** About this task **
Copy every line from the records that holds the word "earlier".

Data entries
..............................

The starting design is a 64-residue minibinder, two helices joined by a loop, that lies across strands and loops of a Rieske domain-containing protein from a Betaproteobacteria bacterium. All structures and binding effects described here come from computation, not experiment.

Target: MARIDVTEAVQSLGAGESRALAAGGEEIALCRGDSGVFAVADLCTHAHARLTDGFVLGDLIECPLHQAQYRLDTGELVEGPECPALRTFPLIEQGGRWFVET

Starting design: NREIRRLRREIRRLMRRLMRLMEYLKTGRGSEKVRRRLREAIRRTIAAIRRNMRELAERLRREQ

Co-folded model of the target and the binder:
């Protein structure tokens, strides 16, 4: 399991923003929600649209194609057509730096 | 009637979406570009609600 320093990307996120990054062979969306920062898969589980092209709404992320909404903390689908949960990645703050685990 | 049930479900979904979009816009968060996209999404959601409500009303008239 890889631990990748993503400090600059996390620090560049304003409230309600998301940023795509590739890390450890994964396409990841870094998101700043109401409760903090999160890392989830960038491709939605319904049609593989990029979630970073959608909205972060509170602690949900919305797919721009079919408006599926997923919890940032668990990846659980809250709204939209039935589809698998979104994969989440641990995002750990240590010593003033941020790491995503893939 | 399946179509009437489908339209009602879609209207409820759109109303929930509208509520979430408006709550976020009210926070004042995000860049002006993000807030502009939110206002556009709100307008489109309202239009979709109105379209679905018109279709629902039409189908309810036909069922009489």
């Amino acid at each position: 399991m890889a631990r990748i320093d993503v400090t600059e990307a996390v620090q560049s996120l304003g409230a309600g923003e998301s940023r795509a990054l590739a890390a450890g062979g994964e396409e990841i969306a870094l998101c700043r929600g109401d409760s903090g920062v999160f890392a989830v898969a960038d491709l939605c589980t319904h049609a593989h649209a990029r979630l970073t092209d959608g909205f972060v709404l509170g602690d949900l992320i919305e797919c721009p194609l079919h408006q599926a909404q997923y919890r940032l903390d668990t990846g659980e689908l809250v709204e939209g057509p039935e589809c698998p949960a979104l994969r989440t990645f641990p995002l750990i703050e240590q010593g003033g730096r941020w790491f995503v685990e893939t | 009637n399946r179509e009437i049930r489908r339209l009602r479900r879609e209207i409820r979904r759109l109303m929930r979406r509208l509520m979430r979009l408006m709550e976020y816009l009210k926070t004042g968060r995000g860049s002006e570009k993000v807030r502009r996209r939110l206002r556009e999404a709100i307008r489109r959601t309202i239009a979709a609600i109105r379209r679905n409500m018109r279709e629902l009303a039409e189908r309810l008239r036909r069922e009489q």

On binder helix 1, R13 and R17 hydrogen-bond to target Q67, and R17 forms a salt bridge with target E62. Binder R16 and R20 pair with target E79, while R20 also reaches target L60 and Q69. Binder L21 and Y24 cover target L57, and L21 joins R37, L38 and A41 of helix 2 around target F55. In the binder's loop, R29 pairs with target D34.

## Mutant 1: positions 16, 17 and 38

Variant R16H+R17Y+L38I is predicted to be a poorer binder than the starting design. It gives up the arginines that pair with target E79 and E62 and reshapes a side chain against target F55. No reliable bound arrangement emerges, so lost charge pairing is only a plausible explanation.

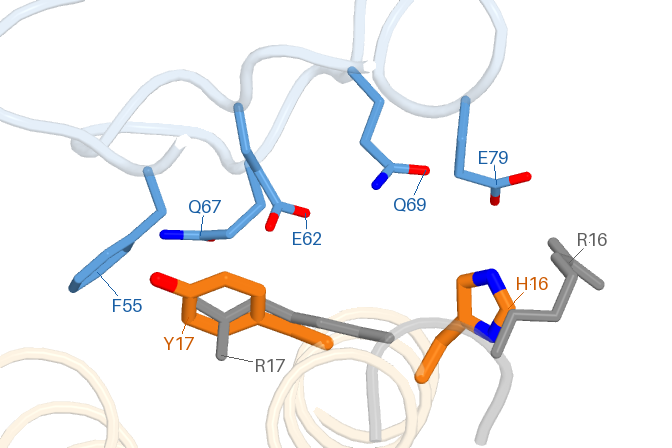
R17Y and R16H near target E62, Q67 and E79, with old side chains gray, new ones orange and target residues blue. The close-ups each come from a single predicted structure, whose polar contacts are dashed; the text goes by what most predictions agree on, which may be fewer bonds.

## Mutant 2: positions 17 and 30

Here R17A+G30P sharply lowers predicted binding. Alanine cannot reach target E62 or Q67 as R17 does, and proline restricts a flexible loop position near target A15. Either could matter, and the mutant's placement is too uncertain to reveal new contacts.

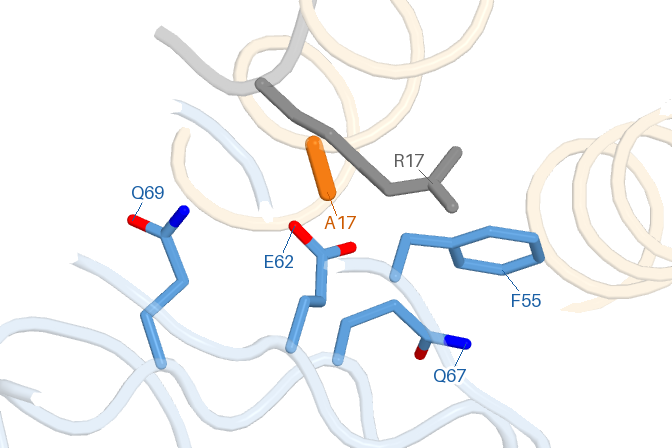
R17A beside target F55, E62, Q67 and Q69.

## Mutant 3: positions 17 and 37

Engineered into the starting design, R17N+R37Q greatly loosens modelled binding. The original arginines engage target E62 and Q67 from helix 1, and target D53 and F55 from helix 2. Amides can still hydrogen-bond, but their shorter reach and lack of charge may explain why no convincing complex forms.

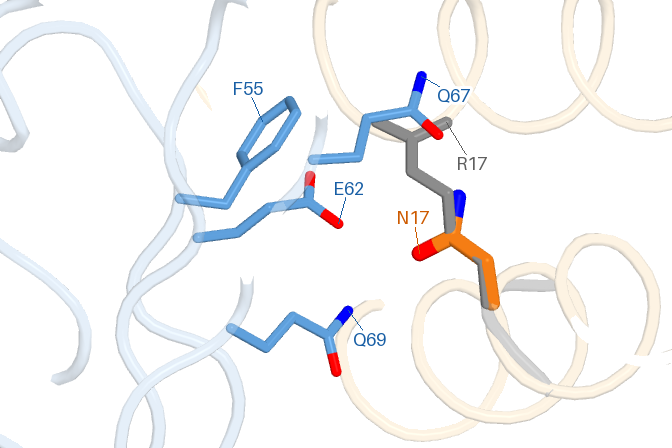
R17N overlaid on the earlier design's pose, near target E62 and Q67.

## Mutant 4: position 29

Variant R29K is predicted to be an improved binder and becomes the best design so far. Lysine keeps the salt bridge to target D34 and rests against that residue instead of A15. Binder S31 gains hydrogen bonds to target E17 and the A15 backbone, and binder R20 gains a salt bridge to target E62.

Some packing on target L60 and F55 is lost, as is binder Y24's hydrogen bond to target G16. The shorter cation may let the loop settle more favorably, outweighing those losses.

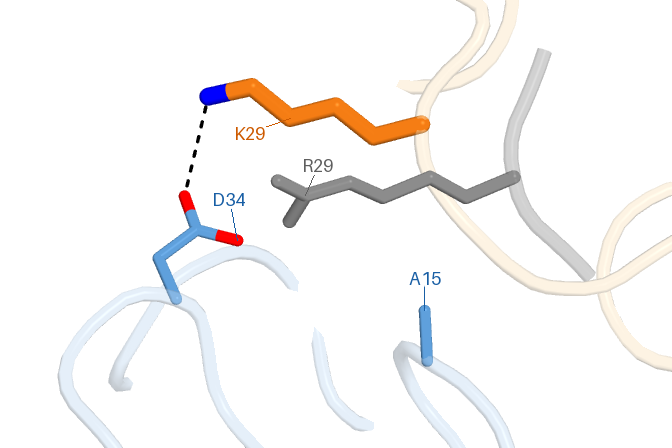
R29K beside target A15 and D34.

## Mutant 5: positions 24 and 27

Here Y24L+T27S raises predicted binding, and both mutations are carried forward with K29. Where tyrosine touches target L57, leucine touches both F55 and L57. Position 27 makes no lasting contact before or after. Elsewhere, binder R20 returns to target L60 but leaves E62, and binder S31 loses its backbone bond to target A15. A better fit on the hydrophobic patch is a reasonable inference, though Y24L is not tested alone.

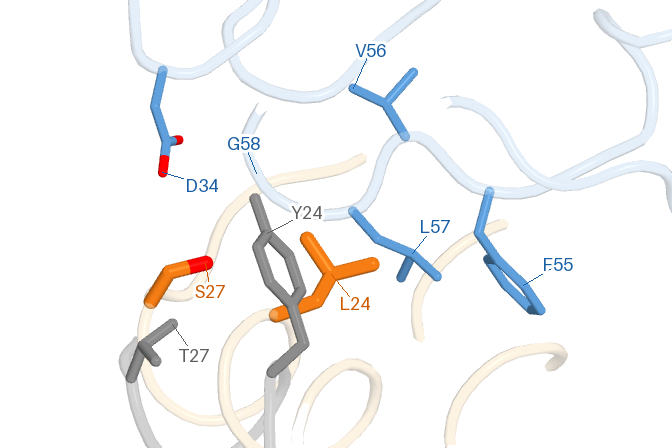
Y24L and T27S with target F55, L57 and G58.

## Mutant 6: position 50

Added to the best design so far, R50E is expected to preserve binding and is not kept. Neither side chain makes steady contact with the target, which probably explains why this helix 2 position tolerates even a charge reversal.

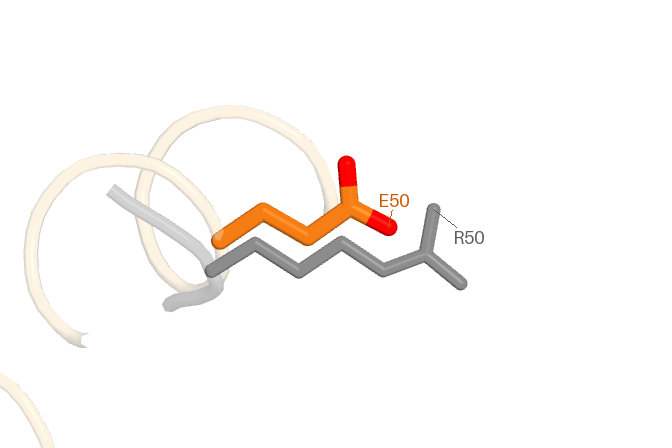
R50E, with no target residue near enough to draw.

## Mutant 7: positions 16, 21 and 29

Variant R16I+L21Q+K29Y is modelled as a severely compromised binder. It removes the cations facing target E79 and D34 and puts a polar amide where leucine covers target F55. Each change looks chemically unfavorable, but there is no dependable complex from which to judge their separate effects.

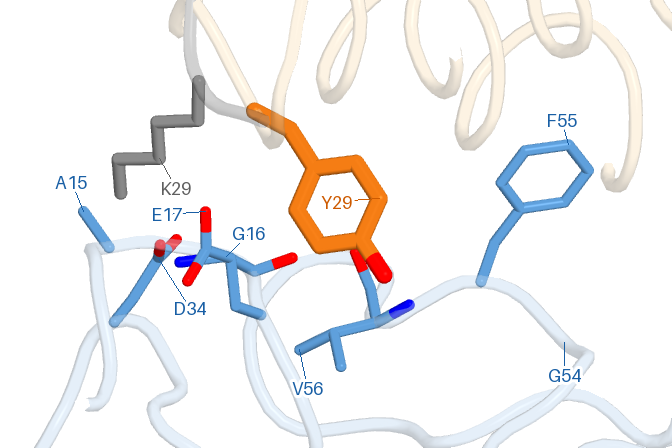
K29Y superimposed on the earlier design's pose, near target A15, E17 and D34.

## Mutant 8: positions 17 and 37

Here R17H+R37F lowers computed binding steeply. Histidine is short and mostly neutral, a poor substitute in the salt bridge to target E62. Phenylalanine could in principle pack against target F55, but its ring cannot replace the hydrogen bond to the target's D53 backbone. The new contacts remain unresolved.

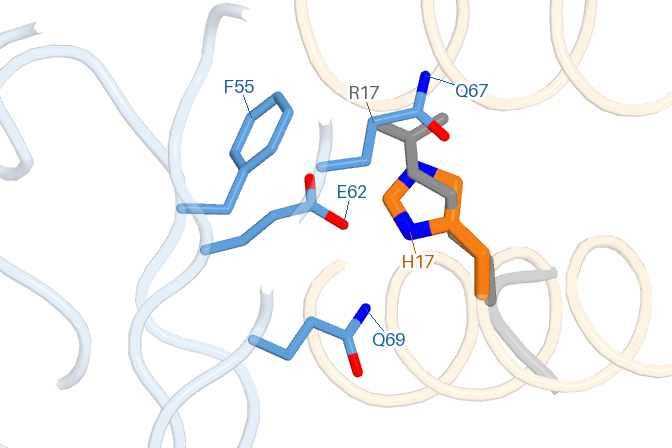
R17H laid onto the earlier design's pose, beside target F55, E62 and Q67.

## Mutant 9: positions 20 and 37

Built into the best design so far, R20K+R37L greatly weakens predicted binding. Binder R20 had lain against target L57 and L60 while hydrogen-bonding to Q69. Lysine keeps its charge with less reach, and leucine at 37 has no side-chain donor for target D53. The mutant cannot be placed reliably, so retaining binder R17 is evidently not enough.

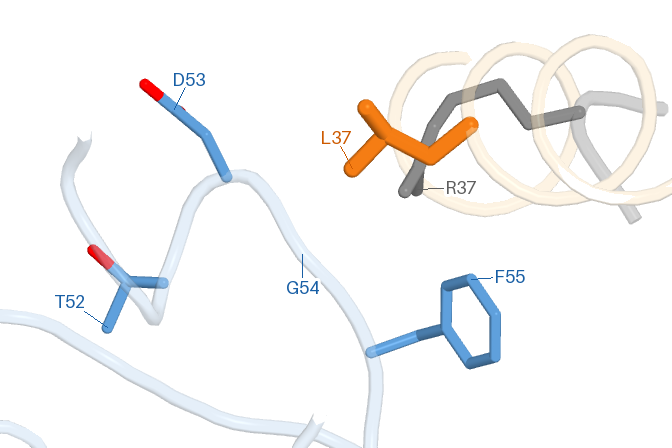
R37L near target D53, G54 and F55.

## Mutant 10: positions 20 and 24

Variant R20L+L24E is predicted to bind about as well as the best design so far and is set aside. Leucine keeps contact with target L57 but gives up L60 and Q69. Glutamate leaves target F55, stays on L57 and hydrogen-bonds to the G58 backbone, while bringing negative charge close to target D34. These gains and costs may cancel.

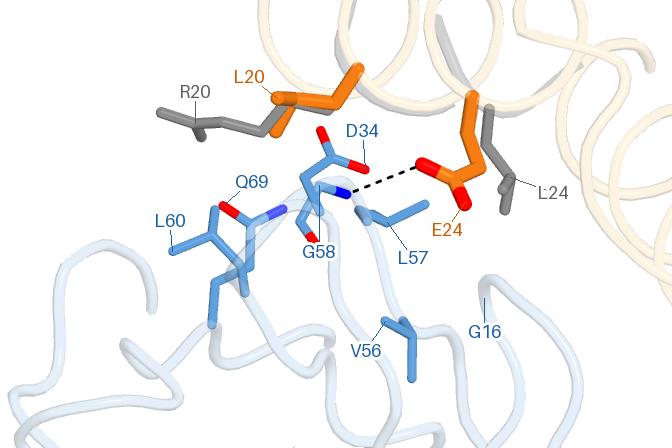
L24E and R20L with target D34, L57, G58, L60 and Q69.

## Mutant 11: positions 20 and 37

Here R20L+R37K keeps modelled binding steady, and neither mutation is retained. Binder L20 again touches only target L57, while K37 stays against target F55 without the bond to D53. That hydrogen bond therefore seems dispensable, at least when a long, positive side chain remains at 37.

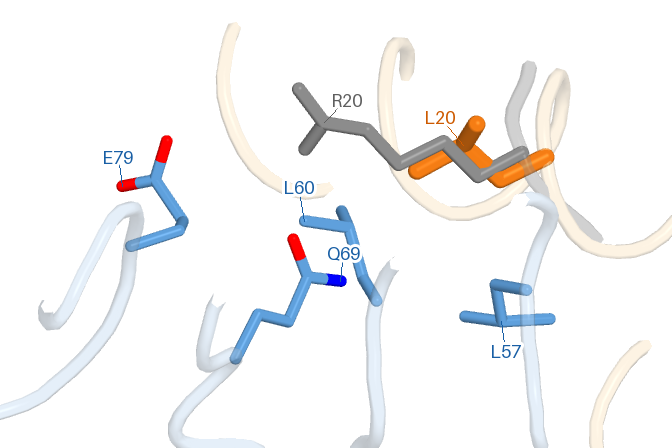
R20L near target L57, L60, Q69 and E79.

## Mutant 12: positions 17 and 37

..............................

** Your response **
R17N overlaid on the earlier design's pose, near target E62 and Q67.
K29Y superimposed on the earlier design's pose, near target A15, E17 and D34.
R17H laid onto the earlier design's pose, beside target F55, E62 and Q67.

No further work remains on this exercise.